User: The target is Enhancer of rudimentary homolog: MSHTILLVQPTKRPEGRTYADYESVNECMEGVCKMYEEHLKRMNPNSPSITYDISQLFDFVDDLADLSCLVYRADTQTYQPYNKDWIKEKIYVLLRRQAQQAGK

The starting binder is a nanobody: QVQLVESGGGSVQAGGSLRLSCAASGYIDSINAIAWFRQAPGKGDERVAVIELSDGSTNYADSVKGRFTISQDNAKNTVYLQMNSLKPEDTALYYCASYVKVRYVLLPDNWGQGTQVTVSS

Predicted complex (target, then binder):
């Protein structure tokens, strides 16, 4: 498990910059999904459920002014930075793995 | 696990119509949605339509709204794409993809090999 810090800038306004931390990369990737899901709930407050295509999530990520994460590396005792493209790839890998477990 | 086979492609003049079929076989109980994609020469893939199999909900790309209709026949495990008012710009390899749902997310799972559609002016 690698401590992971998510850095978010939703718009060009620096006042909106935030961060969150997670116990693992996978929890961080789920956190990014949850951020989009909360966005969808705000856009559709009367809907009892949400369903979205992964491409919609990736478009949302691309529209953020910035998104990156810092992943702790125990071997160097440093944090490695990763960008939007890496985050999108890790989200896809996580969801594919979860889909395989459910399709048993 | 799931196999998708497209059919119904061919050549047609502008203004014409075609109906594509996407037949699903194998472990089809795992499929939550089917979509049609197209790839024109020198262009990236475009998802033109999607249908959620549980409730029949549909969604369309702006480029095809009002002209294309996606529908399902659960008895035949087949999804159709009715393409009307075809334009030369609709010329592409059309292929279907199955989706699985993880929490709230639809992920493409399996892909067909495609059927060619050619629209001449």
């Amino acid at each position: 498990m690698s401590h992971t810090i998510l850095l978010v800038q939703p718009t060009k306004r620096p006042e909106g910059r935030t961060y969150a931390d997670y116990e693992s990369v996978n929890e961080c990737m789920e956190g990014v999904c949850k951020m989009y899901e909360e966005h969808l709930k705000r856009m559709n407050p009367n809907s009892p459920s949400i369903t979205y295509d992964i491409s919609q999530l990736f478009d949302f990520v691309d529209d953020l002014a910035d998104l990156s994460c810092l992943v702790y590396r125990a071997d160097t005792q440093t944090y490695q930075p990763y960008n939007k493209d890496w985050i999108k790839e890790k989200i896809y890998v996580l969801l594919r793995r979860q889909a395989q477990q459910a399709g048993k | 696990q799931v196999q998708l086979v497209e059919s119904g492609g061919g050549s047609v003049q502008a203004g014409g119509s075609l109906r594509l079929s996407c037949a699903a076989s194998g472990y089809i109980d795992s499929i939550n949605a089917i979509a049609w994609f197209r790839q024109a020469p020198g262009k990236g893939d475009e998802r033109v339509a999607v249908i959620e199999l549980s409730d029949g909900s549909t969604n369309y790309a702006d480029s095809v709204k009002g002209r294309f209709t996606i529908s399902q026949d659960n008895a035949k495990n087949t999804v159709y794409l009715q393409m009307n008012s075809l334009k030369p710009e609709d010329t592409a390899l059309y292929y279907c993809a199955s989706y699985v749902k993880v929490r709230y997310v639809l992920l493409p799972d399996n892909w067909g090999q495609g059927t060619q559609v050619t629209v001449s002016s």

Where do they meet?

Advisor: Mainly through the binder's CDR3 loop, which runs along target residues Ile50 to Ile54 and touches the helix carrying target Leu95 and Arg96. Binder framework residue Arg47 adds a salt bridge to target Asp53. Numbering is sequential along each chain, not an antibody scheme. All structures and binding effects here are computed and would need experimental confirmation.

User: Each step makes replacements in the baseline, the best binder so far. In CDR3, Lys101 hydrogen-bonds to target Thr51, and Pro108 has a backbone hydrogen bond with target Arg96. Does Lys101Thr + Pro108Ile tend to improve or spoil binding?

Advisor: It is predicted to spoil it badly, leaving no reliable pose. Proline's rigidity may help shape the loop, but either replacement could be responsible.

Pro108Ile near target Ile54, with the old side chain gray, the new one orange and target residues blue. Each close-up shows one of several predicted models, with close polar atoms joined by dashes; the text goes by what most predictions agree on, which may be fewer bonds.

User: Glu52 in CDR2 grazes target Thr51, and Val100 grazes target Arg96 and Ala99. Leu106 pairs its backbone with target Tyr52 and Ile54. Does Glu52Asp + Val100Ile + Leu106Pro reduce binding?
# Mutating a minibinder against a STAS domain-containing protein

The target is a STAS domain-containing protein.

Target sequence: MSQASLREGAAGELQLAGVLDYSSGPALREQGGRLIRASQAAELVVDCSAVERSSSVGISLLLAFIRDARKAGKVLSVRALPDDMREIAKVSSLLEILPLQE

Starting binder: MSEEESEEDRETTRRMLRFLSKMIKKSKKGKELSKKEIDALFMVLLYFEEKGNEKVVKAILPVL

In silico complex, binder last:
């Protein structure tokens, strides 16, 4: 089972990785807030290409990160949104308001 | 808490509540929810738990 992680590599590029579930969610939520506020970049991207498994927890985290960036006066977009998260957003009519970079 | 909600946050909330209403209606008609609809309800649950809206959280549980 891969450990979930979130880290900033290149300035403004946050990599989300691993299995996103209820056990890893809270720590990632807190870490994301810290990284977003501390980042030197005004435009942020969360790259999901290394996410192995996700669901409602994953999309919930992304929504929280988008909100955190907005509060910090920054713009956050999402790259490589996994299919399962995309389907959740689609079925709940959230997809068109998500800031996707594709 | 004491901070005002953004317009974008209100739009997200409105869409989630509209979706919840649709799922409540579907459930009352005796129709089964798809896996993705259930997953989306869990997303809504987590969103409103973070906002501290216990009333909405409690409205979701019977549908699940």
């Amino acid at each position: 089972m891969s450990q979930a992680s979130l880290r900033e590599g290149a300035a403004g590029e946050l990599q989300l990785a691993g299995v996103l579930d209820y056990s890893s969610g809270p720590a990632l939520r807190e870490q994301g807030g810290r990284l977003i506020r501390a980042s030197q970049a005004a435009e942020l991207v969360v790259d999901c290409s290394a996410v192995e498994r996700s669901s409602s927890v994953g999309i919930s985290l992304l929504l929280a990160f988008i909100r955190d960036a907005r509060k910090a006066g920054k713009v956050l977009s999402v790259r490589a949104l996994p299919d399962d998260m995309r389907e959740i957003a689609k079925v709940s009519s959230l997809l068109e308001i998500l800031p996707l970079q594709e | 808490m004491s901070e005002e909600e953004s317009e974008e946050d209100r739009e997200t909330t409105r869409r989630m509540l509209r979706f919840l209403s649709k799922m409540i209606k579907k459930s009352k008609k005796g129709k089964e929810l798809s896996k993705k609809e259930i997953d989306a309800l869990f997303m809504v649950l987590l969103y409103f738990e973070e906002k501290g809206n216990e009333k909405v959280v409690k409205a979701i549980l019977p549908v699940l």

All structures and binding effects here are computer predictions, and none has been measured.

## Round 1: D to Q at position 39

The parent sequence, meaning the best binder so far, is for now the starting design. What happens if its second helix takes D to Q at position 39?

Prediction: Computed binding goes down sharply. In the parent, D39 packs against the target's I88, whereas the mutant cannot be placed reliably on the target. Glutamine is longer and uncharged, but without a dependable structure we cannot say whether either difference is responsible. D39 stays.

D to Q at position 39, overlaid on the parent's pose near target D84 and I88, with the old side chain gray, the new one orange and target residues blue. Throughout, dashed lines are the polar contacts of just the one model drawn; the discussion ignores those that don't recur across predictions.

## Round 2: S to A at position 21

============

Read the listing above, then copy every line that includes the string "side".

Pro108Ile near target Ile54, with the old side chain gray, the new one orange and target residues blue. Each close-up shows one of several predicted models, with close polar atoms joined by dashes; the text goes by what most predictions agree on, which may be fewer bonds.
D to Q at position 39, overlaid on the parent's pose near target D84 and I88, with the old side chain gray, the new one orange and target residues blue. Throughout, dashed lines are the polar contacts of just the one model drawn; the discussion ignores those that don't recur across predictions.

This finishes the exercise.